(GIVEN INFORMATION)

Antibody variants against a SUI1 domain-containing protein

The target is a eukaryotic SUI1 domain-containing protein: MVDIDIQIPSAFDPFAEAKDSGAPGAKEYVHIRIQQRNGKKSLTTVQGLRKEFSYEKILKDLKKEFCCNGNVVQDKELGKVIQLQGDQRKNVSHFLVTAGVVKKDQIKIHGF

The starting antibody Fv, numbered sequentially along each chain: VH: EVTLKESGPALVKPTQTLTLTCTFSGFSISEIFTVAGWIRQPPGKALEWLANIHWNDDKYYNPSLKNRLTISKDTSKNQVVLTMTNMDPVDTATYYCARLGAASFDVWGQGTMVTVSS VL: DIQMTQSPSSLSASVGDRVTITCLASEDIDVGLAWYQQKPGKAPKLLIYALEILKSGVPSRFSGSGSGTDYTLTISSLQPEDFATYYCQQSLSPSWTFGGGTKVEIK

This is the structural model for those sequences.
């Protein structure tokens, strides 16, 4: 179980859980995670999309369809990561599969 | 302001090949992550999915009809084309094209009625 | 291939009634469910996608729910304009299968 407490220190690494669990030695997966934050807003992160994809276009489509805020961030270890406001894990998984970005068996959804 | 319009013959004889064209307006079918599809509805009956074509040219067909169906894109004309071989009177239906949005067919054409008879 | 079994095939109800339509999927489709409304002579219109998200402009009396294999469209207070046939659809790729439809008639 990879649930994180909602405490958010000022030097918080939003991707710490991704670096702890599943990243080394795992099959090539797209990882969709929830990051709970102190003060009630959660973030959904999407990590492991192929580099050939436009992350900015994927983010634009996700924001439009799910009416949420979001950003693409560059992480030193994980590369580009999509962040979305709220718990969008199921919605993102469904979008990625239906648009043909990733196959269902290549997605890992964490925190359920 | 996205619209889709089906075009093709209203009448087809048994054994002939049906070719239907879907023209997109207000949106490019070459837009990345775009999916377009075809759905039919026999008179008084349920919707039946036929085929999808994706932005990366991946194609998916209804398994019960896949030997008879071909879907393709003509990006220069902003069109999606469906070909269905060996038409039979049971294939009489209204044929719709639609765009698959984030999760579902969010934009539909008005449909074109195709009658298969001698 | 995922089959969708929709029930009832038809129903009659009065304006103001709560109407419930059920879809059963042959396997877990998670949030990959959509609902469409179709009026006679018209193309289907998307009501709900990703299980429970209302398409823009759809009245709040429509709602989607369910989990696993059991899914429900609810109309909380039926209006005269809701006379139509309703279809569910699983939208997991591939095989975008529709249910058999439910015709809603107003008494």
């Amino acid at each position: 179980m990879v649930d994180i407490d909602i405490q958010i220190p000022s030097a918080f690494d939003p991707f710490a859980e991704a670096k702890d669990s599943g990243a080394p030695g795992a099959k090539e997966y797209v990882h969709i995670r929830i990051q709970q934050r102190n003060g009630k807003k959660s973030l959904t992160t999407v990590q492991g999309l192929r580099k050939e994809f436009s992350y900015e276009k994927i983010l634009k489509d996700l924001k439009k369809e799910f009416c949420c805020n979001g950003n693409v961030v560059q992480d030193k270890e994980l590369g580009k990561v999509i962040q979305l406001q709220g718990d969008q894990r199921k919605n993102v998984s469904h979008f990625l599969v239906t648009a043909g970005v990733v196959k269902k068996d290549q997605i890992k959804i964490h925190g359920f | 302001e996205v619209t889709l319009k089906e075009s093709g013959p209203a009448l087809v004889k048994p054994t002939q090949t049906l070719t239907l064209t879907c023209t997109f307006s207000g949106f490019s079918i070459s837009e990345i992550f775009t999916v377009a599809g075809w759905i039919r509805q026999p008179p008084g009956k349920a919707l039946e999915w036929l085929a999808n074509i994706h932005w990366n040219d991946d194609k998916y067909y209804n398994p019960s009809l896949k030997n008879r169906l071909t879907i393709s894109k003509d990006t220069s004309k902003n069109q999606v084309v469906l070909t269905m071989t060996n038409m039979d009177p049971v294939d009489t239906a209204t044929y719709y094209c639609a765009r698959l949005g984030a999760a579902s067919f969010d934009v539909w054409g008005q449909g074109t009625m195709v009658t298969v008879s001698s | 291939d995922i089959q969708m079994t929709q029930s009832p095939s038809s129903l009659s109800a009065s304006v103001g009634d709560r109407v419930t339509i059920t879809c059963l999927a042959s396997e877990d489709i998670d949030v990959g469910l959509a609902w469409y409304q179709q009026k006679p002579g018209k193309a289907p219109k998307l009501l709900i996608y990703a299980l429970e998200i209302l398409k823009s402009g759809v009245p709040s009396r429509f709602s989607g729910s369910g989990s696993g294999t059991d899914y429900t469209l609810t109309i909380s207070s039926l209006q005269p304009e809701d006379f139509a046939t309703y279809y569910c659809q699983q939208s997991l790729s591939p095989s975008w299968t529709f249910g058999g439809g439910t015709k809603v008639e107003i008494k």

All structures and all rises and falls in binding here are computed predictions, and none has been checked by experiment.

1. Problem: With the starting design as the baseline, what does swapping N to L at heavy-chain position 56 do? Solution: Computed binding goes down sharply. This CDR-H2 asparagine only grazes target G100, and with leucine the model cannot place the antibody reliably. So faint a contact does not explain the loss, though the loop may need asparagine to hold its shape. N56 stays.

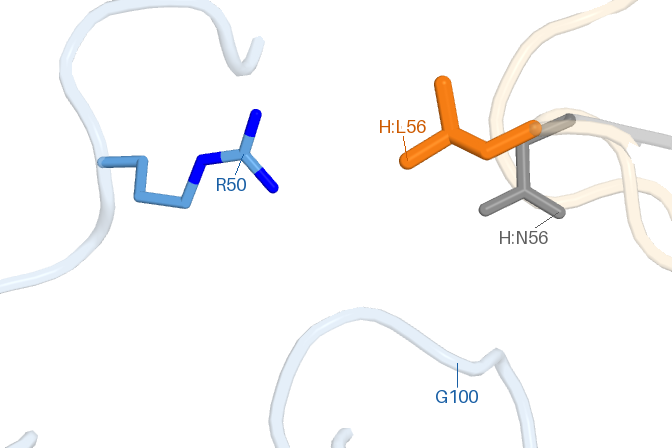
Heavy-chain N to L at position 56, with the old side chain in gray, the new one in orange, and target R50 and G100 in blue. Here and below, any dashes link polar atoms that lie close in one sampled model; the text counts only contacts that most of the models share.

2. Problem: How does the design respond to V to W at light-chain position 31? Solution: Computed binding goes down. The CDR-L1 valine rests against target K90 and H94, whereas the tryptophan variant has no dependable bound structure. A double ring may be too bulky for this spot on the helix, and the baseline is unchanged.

(End GIVEN INFORMATION)

### WORK TO COMPLETE
All of the data above must be printed exactly, minus its pictures.

### TASK RESULT
Antibody variants against a SUI1 domain-containing protein

The target is a eukaryotic SUI1 domain-containing protein: MVDIDIQIPSAFDPFAEAKDSGAPGAKEYVHIRIQQRNGKKSLTTVQGLRKEFSYEKILKDLKKEFCCNGNVVQDKELGKVIQLQGDQRKNVSHFLVTAGVVKKDQIKIHGF

The starting antibody Fv, numbered sequentially along each chain: VH: EVTLKESGPALVKPTQTLTLTCTFSGFSISEIFTVAGWIRQPPGKALEWLANIHWNDDKYYNPSLKNRLTISKDTSKNQVVLTMTNMDPVDTATYYCARLGAASFDVWGQGTMVTVSS VL: DIQMTQSPSSLSASVGDRVTITCLASEDIDVGLAWYQQKPGKAPKLLIYALEILKSGVPSRFSGSGSGTDYTLTISSLQPEDFATYYCQQSLSPSWTFGGGTKVEIK

This is the structural model for those sequences.
């Protein structure tokens, strides 16, 4: 179980859980995670999309369809990561599969 | 302001090949992550999915009809084309094209009625 | 291939009634469910996608729910304009299968 407490220190690494669990030695997966934050807003992160994809276009489509805020961030270890406001894990998984970005068996959804 | 319009013959004889064209307006079918599809509805009956074509040219067909169906894109004309071989009177239906949005067919054409008879 | 079994095939109800339509999927489709409304002579219109998200402009009396294999469209207070046939659809790729439809008639 990879649930994180909602405490958010000022030097918080939003991707710490991704670096702890599943990243080394795992099959090539797209990882969709929830990051709970102190003060009630959660973030959904999407990590492991192929580099050939436009992350900015994927983010634009996700924001439009799910009416949420979001950003693409560059992480030193994980590369580009999509962040979305709220718990969008199921919605993102469904979008990625239906648009043909990733196959269902290549997605890992964490925190359920 | 996205619209889709089906075009093709209203009448087809048994054994002939049906070719239907879907023209997109207000949106490019070459837009990345775009999916377009075809759905039919026999008179008084349920919707039946036929085929999808994706932005990366991946194609998916209804398994019960896949030997008879071909879907393709003509990006220069902003069109999606469906070909269905060996038409039979049971294939009489209204044929719709639609765009698959984030999760579902969010934009539909008005449909074109195709009658298969001698 | 995922089959969708929709029930009832038809129903009659009065304006103001709560109407419930059920879809059963042959396997877990998670949030990959959509609902469409179709009026006679018209193309289907998307009501709900990703299980429970209302398409823009759809009245709040429509709602989607369910989990696993059991899914429900609810109309909380039926209006005269809701006379139509309703279809569910699983939208997991591939095989975008529709249910058999439910015709809603107003008494």
């Amino acid at each position: 179980m990879v649930d994180i407490d909602i405490q958010i220190p000022s030097a918080f690494d939003p991707f710490a859980e991704a670096k702890d669990s599943g990243a080394p030695g795992a099959k090539e997966y797209v990882h969709i995670r929830i990051q709970q934050r102190n003060g009630k807003k959660s973030l959904t992160t999407v990590q492991g999309l192929r580099k050939e994809f436009s992350y900015e276009k994927i983010l634009k489509d996700l924001k439009k369809e799910f009416c949420c805020n979001g950003n693409v961030v560059q992480d030193k270890e994980l590369g580009k990561v999509i962040q979305l406001q709220g718990d969008q894990r199921k919605n993102v998984s469904h979008f990625l599969v239906t648009a043909g970005v990733v196959k269902k068996d290549q997605i890992k959804i964490h925190g359920f | 302001e996205v619209t889709l319009k089906e075009s093709g013959p209203a009448l087809v004889k048994p054994t002939q090949t049906l070719t239907l064209t879907c023209t997109f307006s207000g949106f490019s079918i070459s837009e990345i992550f775009t999916v377009a599809g075809w759905i039919r509805q026999p008179p008084g009956k349920a919707l039946e999915w036929l085929a999808n074509i994706h932005w990366n040219d991946d194609k998916y067909y209804n398994p019960s009809l896949k030997n008879r169906l071909t879907i393709s894109k003509d990006t220069s004309k902003n069109q999606v084309v469906l070909t269905m071989t060996n038409m039979d009177p049971v294939d009489t239906a209204t044929y719709y094209c639609a765009r698959l949005g984030a999760a579902s067919f969010d934009v539909w054409g008005q449909g074109t009625m195709v009658t298969v008879s001698s | 291939d995922i089959q969708m079994t929709q029930s009832p095939s038809s129903l009659s109800a009065s304006v103001g009634d709560r109407v419930t339509i059920t879809c059963l999927a042959s396997e877990d489709i998670d949030v990959g469910l959509a609902w469409y409304q179709q009026k006679p002579g018209k193309a289907p219109k998307l009501l709900i996608y990703a299980l429970e998200i209302l398409k823009s402009g759809v009245p709040s009396r429509f709602s989607g729910s369910g989990s696993g294999t059991d899914y429900t469209l609810t109309i909380s207070s039926l209006q005269p304009e809701d006379f139509a046939t309703y279809y569910c659809q699983q939208s997991l790729s591939p095989s975008w299968t529709f249910g058999g439809g439910t015709k809603v008639e107003i008494k």

All structures and all rises and falls in binding here are computed predictions, and none has been checked by experiment.

1. Problem: With the starting design as the baseline, what does swapping N to L at heavy-chain position 56 do? Solution: Computed binding goes down sharply. This CDR-H2 asparagine only grazes target G100, and with leucine the model cannot place the antibody reliably. So faint a contact does not explain the loss, though the loop may need asparagine to hold its shape. N56 stays.

Heavy-chain N to L at position 56, with the old side chain in gray, the new one in orange, and target R50 and G100 in blue. Here and below, any dashes link polar atoms that lie close in one sampled model; the text counts only contacts that most of the models share.

2. Problem: How does the design respond to V to W at light-chain position 31? Solution: Computed binding goes down. The CDR-L1 valine rests against target K90 and H94, whereas the tryptophan variant has no dependable bound structure. A double ring may be too bulky for this spot on the helix, and the baseline is unchanged.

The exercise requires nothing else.